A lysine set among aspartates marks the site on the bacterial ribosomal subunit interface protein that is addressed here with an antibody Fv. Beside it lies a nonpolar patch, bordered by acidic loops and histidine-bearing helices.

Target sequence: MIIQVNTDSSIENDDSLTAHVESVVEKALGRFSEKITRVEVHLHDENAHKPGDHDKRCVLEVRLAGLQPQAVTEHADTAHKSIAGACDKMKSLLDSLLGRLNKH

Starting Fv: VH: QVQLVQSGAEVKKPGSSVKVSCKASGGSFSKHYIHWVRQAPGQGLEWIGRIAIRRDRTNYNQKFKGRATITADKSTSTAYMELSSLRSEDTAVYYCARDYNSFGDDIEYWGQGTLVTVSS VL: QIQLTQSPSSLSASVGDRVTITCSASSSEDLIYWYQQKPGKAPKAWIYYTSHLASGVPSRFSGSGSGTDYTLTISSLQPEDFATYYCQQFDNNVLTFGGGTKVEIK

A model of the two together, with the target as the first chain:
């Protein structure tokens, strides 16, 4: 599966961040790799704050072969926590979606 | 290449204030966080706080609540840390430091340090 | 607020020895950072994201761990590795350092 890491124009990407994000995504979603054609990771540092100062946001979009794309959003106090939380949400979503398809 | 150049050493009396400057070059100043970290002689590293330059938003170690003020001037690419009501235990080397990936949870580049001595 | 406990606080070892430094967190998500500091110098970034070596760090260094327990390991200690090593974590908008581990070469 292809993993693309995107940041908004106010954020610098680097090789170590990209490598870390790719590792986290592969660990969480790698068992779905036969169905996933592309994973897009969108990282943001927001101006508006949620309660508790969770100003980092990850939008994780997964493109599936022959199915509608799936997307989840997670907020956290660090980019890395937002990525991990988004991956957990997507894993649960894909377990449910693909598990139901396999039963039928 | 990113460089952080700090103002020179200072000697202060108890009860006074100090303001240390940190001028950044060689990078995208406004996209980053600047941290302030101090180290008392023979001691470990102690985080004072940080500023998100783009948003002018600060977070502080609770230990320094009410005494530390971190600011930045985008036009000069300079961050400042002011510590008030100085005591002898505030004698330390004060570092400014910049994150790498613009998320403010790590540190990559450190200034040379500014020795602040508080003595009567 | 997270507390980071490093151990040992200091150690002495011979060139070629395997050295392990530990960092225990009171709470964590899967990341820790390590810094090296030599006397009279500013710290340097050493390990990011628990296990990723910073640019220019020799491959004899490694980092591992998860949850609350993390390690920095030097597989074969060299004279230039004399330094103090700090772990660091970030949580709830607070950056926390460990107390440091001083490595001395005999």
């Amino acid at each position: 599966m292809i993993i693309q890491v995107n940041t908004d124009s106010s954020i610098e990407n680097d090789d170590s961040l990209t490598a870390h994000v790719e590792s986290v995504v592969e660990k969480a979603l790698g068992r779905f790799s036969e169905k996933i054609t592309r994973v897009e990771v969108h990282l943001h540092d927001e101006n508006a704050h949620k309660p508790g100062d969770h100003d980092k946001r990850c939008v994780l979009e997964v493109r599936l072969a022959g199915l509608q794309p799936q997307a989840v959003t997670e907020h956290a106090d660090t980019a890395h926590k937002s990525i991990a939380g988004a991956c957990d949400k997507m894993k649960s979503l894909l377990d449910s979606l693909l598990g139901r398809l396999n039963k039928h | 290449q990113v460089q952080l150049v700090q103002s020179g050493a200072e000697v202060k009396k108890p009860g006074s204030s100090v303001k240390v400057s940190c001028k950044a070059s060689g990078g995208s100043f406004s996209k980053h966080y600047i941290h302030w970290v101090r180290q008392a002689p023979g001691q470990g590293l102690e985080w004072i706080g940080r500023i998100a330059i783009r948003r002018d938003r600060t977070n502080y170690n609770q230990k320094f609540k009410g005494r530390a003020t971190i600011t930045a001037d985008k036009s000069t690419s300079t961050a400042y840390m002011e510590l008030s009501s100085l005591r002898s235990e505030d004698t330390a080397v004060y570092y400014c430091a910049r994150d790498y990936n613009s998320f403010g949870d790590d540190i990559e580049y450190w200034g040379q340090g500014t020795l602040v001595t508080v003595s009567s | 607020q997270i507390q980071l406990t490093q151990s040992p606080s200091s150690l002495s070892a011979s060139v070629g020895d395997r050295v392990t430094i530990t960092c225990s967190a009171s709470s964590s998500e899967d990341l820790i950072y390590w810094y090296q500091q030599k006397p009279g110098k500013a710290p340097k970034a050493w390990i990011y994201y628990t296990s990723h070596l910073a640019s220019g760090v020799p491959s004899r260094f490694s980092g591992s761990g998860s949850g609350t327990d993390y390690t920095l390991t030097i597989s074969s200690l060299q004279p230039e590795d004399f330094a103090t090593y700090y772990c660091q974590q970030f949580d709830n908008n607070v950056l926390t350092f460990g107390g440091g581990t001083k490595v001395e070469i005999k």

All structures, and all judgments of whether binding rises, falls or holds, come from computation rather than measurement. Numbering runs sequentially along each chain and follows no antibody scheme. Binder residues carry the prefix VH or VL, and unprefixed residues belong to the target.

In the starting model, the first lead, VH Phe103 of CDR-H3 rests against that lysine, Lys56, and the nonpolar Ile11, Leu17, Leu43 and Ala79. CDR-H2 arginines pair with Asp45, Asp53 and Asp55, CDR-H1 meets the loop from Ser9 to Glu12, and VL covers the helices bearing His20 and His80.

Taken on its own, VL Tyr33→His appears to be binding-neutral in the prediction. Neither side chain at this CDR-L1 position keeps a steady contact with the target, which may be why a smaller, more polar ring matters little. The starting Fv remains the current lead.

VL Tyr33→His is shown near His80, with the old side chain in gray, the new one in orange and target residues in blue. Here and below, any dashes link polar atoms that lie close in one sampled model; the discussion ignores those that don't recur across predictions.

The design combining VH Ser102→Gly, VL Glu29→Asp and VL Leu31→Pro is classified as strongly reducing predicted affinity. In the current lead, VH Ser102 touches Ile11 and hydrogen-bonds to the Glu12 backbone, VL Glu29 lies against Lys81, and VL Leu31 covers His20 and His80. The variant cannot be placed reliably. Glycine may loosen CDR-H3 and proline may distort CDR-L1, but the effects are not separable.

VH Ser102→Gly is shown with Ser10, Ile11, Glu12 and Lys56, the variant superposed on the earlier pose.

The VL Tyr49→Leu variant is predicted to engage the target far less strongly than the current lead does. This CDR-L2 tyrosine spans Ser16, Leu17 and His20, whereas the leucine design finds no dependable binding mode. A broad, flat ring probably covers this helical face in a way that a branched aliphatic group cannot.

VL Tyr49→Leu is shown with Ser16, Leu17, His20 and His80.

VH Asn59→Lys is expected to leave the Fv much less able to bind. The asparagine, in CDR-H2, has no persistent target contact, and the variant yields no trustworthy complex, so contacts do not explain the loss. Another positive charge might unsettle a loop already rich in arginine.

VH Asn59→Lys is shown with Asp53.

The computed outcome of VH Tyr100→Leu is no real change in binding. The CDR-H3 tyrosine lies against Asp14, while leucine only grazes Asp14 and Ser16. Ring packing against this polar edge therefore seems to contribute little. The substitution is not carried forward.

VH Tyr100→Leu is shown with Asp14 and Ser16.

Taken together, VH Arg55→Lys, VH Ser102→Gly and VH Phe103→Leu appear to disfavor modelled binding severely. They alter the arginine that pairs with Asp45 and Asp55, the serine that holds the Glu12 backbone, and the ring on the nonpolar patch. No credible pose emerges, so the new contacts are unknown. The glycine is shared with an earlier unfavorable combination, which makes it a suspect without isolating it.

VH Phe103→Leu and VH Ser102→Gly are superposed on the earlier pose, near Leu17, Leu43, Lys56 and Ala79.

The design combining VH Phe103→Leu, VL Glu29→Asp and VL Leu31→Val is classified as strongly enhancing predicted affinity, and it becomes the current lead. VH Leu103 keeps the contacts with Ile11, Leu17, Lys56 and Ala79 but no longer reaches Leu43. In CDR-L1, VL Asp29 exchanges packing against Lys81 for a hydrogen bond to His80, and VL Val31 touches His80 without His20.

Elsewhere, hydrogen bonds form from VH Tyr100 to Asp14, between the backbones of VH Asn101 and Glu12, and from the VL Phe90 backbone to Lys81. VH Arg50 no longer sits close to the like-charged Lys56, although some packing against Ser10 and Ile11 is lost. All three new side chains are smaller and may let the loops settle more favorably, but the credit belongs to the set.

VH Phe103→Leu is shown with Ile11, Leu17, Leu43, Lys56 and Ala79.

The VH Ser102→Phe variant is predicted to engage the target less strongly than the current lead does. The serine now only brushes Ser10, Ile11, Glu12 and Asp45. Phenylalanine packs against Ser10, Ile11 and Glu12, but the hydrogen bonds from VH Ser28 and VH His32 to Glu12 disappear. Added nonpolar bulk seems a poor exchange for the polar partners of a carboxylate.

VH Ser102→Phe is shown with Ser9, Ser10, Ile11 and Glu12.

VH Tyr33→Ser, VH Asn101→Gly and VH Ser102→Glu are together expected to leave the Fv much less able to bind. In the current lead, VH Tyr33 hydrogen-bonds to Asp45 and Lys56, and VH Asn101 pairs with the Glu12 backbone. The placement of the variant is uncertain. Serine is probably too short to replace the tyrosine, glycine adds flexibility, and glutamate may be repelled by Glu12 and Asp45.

■ Goal of the exercise ■
Quote the records from their first line to the line with "A model of the", inclusive, without adding or dropping anything.

■ Answer for the task ■
A lysine set among aspartates marks the site on the bacterial ribosomal subunit interface protein that is addressed here with an antibody Fv. Beside it lies a nonpolar patch, bordered by acidic loops and histidine-bearing helices.

Target sequence: MIIQVNTDSSIENDDSLTAHVESVVEKALGRFSEKITRVEVHLHDENAHKPGDHDKRCVLEVRLAGLQPQAVTEHADTAHKSIAGACDKMKSLLDSLLGRLNKH

Starting Fv: VH: QVQLVQSGAEVKKPGSSVKVSCKASGGSFSKHYIHWVRQAPGQGLEWIGRIAIRRDRTNYNQKFKGRATITADKSTSTAYMELSSLRSEDTAVYYCARDYNSFGDDIEYWGQGTLVTVSS VL: QIQLTQSPSSLSASVGDRVTITCSASSSEDLIYWYQQKPGKAPKAWIYYTSHLASGVPSRFSGSGSGTDYTLTISSLQPEDFATYYCQQFDNNVLTFGGGTKVEIK

A model of the two together, with the target as the first chain:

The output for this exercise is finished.